Las cosas no mejoraron a medida que avanzaba el año. Augusto se sintió obligado a comparecer en el juicio de un comandante romano que había atacado a una tribu tracia sin autoridad legal, y, en la vista, el emperador se encontró sometido a un agresivo interrogatorio por parte de los defensores del acusado. Se detectó un complot de asesinato contra él y, aunque los conspiradores fueron ejecutados, el jurado avergonzó al emperador al no emitir un veredicto unánime contra ellos.

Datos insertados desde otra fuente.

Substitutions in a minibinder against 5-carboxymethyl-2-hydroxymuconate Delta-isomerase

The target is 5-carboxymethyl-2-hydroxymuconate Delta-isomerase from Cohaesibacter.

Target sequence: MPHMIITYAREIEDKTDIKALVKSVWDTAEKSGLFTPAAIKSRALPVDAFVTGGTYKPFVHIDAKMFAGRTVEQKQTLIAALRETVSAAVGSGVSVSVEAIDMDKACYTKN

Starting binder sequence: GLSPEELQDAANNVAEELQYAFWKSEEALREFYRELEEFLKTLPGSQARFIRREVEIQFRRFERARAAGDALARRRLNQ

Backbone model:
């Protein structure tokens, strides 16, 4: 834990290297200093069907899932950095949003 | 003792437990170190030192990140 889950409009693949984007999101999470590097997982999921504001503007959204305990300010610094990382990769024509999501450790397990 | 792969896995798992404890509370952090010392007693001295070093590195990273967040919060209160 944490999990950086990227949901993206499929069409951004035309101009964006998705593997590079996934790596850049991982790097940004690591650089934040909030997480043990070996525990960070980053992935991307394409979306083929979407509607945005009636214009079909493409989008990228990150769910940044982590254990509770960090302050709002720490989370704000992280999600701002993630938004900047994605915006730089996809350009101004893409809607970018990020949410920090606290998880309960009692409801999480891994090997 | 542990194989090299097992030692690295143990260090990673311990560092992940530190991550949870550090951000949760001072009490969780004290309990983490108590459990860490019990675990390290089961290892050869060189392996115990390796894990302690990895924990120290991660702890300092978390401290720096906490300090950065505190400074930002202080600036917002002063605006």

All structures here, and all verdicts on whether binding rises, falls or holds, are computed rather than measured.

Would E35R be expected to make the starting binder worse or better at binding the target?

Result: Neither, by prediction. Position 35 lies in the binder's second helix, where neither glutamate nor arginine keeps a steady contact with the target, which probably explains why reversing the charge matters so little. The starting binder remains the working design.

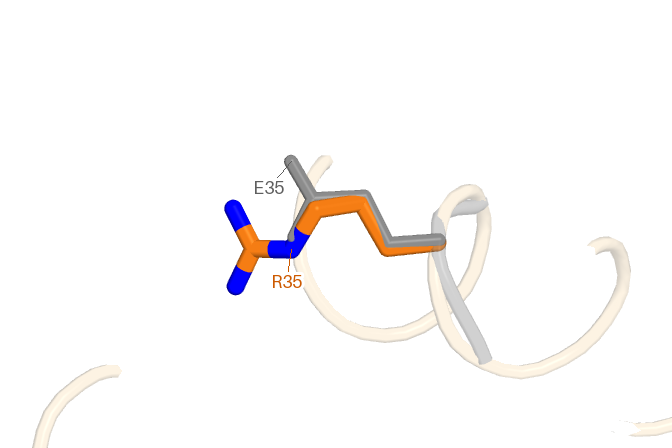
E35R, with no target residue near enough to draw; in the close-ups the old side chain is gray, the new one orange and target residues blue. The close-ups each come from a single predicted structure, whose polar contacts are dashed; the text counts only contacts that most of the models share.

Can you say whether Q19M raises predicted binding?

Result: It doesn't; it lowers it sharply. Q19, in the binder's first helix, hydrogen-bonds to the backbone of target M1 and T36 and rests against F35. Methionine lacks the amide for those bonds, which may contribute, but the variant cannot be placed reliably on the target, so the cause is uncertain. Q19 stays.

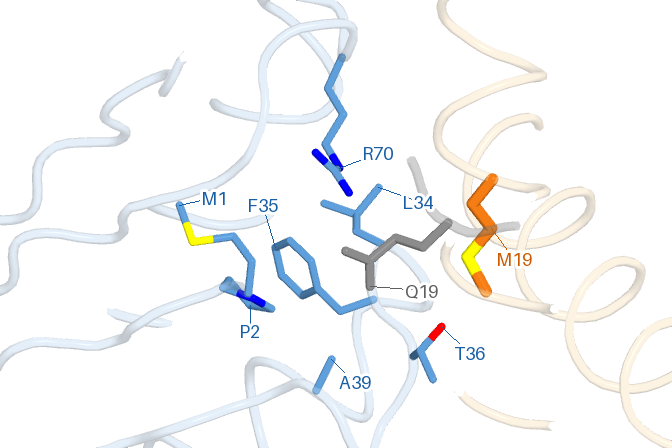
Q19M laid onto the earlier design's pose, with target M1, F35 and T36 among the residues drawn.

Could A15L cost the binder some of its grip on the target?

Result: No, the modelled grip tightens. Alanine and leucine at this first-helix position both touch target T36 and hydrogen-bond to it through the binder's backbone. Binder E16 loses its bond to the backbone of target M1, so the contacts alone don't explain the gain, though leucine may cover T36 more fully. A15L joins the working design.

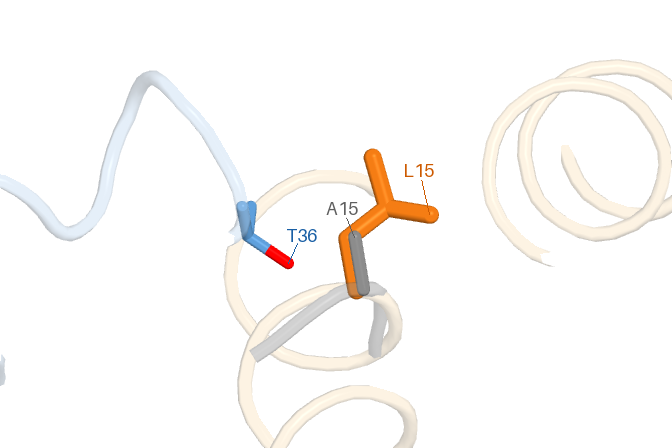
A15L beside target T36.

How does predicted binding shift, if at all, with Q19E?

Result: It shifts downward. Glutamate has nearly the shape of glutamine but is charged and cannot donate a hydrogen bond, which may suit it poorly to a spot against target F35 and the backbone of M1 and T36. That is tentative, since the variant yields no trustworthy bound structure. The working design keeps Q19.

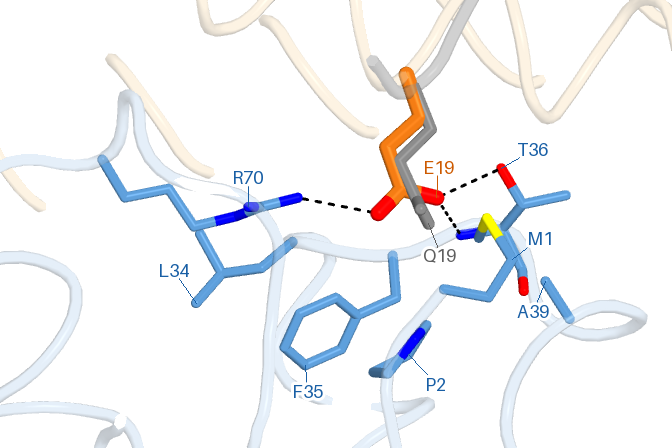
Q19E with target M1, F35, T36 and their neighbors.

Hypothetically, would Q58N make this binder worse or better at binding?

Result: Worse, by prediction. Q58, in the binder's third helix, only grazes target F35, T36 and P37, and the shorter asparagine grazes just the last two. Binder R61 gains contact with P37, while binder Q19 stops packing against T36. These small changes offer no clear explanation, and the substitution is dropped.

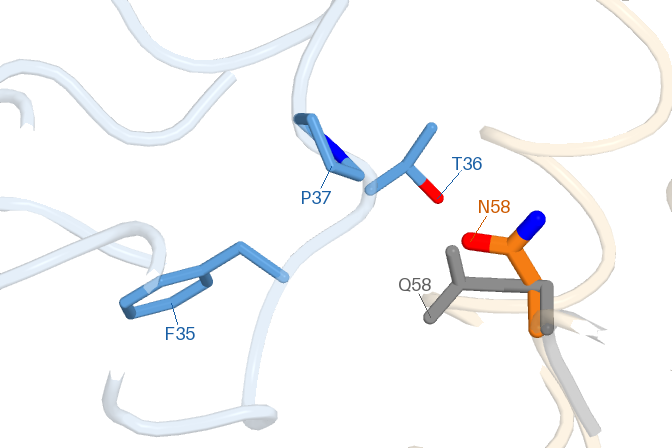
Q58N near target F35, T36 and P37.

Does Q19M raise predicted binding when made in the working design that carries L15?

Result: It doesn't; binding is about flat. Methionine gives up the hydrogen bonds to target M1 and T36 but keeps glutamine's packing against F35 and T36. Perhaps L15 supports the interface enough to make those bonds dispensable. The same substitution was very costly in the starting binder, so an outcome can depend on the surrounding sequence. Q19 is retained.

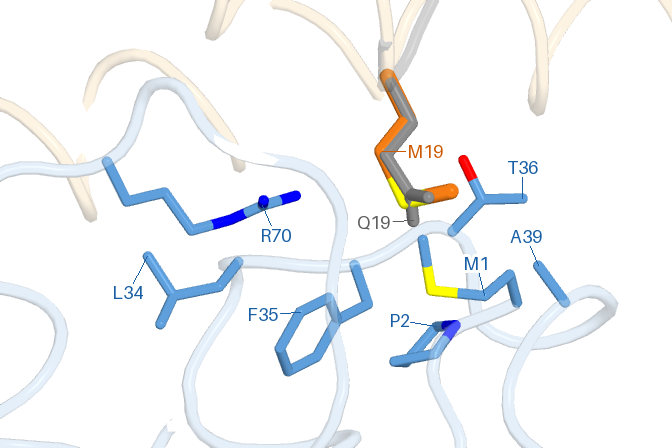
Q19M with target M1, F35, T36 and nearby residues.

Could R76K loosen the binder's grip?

Los problemas empeoraron después de que Augusto abandonara la capital para atender los asuntos de las provincias orientales del imperio. Al año siguiente, 21 a.C., se produjeron disturbios en torno a la selección de los magistrados romanos, violencia que se repetiría casi todos los años hasta el regreso del emperador a finales del 19. Roma, cuya población de un millón de personas la convertía en la ciudad más grande del mundo, se encontraba perpetuamente al borde de la anarquía mientras sus fronteras imperiales exigían una atención constante. Un observador objetivo podría preguntarse si un solo hombre, incluso uno tan hábil como Augusto, podía realmente dirigir un estado tan complicado. Con sus problemas aparentemente interminables, el imperio de Roma bajo Augusto podría parecer, por derecho, un experimento político fallido de autocracia. Seguramente, podría suponer un ciudadano de una república moderna, los romanos abandonarían rápidamente la autocracia y volverían a la república representativa bajo la cual las élites romanas habían compartido el poder entre sí durante casi quinientos años. Así es como nosotros, que hemos vivido toda nuestra vida bajo las democracias representativas más jóvenes, hemos sido entrenados para pensar en la libertad.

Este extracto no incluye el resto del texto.